November 3, 2007

Complicit in Evil

I'm so angry that I can hardly write a coherent sentence. In the name of public safety, Canada will no longer seek clemency for its citizens who are sentenced to death.

This is appalling. Canada has outlawed the death penalty, and rightly so. Killing a human being is barbaric, no matter what they may have done. Ronald Smith is no threat to anyone's public safety when he's sitting in a jail cell -- hell, I'm not even saying we should be bringing him back to a Canadian jail cell. But taking steps to prevent his execution is something Canada must try to do if it is to maintain any moral high ground where capital punishment is concerned.

I hate that this is now my country's position.
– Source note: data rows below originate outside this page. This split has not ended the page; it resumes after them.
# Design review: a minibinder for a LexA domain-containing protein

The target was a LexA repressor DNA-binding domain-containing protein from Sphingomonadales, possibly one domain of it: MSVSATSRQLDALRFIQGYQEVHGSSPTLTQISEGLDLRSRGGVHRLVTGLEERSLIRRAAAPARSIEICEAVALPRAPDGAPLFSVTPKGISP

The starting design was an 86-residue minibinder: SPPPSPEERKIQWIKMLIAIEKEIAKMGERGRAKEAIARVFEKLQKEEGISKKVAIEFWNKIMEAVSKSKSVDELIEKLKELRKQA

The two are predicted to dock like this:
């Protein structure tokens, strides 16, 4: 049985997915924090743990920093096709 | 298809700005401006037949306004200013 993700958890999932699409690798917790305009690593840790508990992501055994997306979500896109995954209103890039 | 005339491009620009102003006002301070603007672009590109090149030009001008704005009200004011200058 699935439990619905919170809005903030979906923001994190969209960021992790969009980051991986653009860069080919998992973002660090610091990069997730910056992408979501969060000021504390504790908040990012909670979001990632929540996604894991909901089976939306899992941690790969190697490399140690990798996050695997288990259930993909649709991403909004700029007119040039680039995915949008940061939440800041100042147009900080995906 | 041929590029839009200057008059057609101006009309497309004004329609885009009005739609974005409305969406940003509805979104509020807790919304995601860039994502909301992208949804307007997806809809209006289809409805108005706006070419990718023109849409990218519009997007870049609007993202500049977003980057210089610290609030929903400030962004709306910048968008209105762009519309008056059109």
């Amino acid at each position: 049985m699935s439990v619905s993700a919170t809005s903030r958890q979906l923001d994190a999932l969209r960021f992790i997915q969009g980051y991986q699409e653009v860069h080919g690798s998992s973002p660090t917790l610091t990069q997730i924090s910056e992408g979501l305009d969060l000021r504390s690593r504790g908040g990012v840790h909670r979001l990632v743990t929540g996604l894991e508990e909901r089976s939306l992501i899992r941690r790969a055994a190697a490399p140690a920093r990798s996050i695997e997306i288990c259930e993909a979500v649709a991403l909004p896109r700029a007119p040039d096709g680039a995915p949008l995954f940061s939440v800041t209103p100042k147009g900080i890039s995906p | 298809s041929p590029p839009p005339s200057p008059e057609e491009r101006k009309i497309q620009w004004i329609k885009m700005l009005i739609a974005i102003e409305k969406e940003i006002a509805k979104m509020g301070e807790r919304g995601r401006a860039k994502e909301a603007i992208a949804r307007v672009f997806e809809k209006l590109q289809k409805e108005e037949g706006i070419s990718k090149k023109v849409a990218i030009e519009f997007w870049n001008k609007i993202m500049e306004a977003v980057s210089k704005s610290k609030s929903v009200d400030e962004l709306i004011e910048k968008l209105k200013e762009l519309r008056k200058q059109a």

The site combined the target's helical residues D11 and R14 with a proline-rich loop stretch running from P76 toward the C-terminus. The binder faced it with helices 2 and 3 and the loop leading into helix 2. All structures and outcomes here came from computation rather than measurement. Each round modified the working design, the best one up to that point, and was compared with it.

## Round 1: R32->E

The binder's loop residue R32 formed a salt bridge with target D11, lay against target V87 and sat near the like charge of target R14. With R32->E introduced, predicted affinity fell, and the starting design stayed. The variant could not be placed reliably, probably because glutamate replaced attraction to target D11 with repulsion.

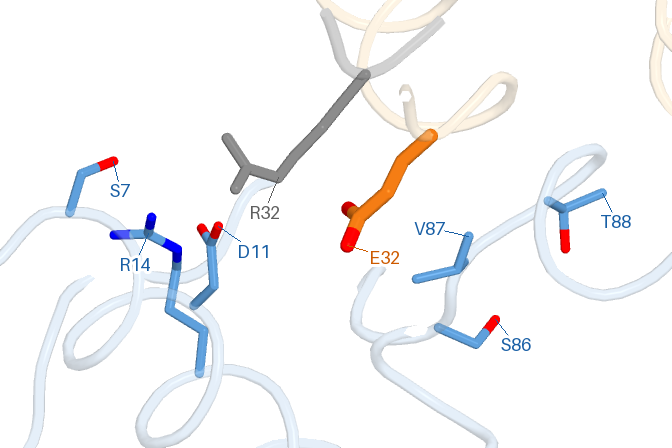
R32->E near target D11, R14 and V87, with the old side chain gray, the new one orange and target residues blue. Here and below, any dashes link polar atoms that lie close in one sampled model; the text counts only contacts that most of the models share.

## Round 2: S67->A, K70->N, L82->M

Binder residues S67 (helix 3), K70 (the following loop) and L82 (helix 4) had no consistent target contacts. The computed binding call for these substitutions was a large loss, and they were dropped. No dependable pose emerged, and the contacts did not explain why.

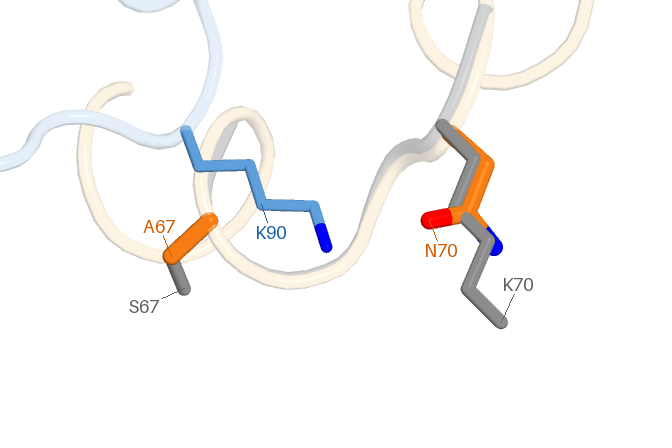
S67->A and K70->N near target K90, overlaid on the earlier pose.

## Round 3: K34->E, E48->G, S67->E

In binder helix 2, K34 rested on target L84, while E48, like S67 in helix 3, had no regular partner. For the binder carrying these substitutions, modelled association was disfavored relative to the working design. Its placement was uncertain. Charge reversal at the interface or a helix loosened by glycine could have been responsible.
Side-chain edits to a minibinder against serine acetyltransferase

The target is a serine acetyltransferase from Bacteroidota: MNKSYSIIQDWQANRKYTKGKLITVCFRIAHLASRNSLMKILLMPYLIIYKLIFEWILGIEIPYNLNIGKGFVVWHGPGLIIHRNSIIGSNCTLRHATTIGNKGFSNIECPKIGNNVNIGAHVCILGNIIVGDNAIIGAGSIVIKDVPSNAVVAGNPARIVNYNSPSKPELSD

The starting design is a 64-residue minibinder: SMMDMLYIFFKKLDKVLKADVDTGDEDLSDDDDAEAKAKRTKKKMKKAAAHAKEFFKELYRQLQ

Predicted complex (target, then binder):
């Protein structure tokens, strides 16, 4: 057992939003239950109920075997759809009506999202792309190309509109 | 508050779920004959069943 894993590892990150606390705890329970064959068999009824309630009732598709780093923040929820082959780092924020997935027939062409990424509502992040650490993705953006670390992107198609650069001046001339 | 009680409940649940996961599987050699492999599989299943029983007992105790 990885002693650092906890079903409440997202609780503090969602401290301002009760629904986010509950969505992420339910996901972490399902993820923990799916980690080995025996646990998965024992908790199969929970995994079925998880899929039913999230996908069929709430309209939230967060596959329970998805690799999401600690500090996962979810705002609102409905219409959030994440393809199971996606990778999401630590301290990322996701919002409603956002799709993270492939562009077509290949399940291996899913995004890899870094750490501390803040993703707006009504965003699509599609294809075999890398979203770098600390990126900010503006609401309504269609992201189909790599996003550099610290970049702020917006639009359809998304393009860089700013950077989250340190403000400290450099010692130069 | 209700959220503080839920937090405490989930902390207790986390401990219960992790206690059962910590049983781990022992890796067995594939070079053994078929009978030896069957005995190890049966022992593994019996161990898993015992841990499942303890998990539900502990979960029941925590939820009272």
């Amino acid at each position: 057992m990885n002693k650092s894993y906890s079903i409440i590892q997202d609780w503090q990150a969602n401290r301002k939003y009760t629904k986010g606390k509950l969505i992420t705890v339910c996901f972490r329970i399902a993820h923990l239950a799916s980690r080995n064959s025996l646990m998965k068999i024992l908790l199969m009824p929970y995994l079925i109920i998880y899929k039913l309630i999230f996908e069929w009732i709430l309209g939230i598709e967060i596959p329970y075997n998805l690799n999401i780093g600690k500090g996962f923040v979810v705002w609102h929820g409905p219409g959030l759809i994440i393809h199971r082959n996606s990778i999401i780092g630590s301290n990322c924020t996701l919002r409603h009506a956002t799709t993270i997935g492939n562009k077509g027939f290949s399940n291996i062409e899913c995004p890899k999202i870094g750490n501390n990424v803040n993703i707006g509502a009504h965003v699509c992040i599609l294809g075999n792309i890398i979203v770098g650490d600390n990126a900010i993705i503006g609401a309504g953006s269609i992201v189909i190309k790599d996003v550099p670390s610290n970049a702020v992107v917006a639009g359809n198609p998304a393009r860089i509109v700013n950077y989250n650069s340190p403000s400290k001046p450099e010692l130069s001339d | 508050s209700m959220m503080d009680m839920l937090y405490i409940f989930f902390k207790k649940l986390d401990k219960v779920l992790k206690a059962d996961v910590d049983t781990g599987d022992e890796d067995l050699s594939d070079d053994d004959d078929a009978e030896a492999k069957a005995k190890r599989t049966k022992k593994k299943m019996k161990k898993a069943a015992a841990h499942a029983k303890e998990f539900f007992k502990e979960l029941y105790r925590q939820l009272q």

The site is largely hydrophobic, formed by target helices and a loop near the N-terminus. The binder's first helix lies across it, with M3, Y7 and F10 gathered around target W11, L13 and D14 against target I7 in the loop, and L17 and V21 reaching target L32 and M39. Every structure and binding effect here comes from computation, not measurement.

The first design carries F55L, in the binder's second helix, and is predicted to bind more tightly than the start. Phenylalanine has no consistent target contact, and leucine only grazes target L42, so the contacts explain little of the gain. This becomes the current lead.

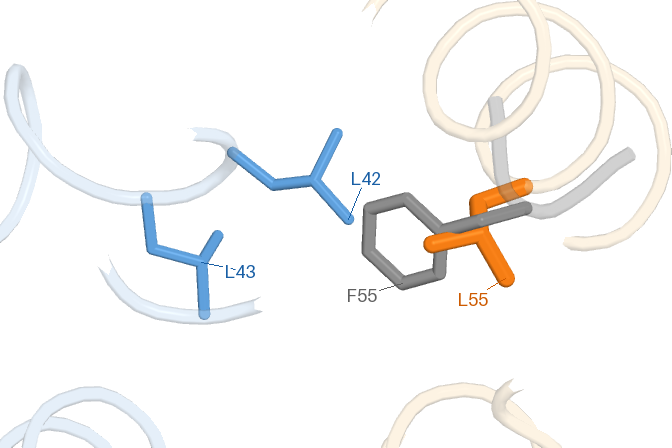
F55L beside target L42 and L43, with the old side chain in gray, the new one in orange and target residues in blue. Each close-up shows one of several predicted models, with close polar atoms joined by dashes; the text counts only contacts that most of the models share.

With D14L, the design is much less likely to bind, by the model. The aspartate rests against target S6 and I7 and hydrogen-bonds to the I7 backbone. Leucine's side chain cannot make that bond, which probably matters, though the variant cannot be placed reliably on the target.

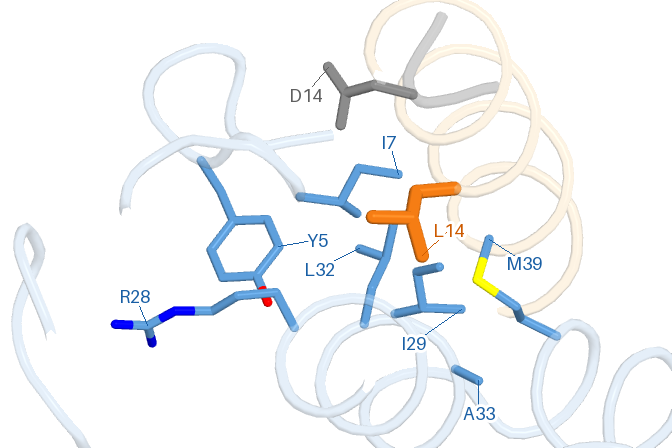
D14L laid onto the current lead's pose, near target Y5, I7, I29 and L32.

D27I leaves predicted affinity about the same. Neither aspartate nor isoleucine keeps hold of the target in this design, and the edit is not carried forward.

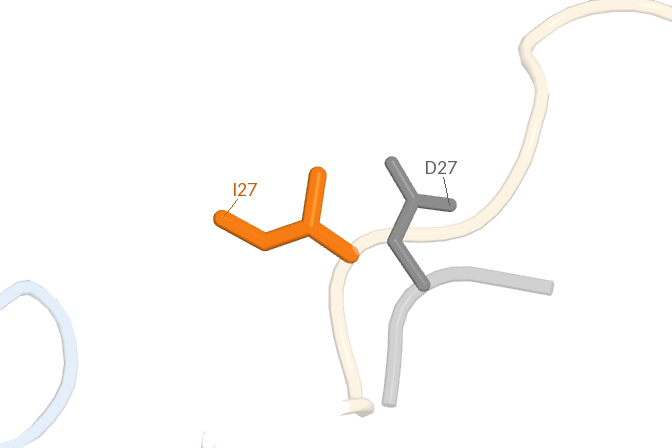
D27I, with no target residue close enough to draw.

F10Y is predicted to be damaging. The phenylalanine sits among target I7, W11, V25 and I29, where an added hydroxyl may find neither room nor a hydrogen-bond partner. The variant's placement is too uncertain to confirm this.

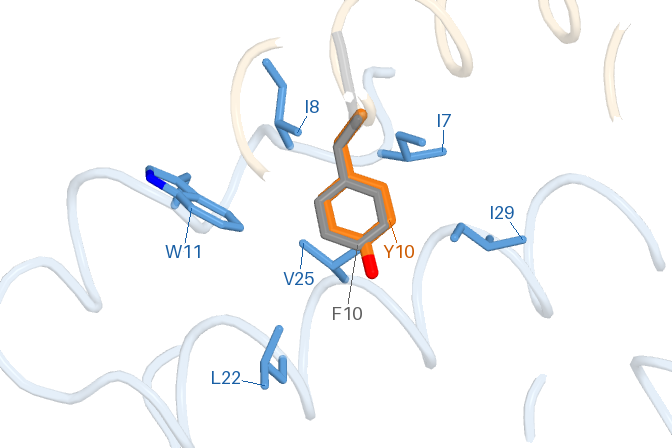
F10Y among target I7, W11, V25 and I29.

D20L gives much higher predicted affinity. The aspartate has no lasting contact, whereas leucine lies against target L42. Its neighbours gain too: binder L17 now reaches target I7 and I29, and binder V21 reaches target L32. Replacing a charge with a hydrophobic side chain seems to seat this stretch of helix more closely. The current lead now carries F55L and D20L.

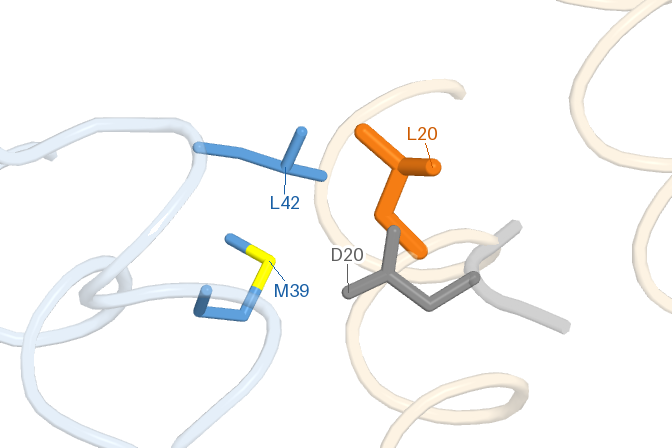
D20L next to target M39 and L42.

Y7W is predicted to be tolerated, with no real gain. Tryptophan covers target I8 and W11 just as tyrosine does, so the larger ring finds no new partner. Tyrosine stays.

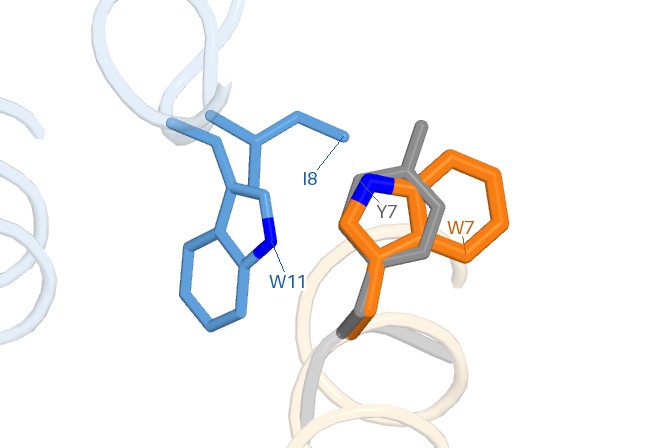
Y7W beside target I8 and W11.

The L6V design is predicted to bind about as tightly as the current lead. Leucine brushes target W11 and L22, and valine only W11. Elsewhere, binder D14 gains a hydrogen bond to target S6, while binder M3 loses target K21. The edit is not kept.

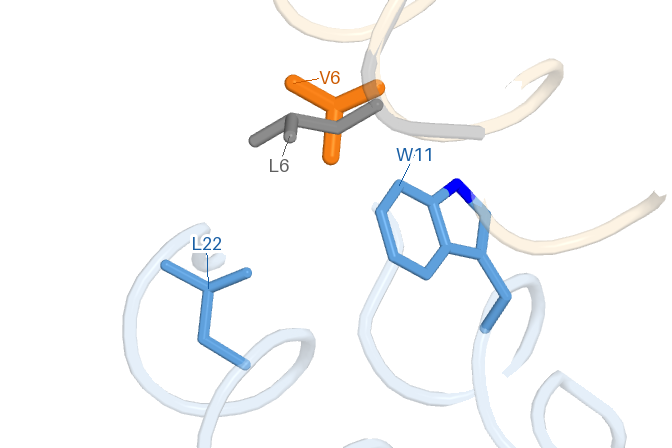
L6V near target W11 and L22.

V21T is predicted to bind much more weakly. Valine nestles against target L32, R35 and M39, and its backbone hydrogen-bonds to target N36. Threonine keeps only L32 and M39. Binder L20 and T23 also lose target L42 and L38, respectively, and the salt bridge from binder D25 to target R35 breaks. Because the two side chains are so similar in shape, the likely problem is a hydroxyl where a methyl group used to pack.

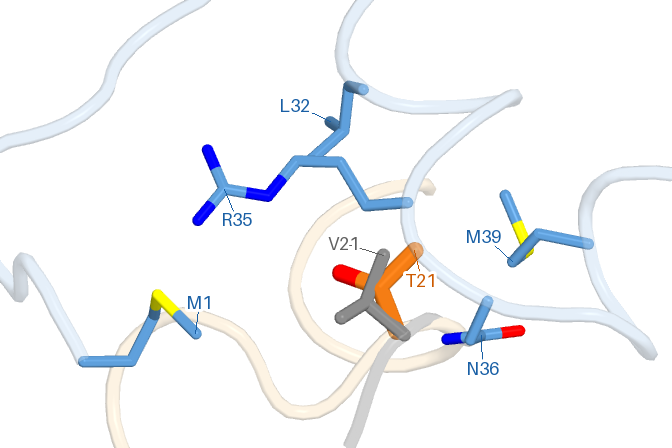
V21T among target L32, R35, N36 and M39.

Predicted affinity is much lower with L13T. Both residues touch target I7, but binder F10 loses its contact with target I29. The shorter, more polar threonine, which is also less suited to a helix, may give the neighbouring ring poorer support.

It makes me complicit in the deaths of Canadian citizens. I am so angry that political considerations have left this government in power long enough to make this policy change.

Yes, Tories in the House, Ronald Smith is a murderer. I'm not denying that. But if we allow him to die without trying to prevent it, we too are murderers.

This is not just a political decision to help us suck up to the Americans. This is a moral decision, and it is breaking my heart, and it is breaking the moral fibre of my country. How proud can I be to be a Canadian when we are willing to stand by and let our citizens die, contingent only on a politcal evaluation of a country's "rule of law"?

More blogging on this

1 comment:

lilith attack said...

And what is Canada going to do when it is a young offender? What if the person is innocent? Handicapped? A chilling reminder of cases like Earl Washington. Or Terry Washington, Oliver Cruz, John Penry... to name a few in governor Bush's Texas.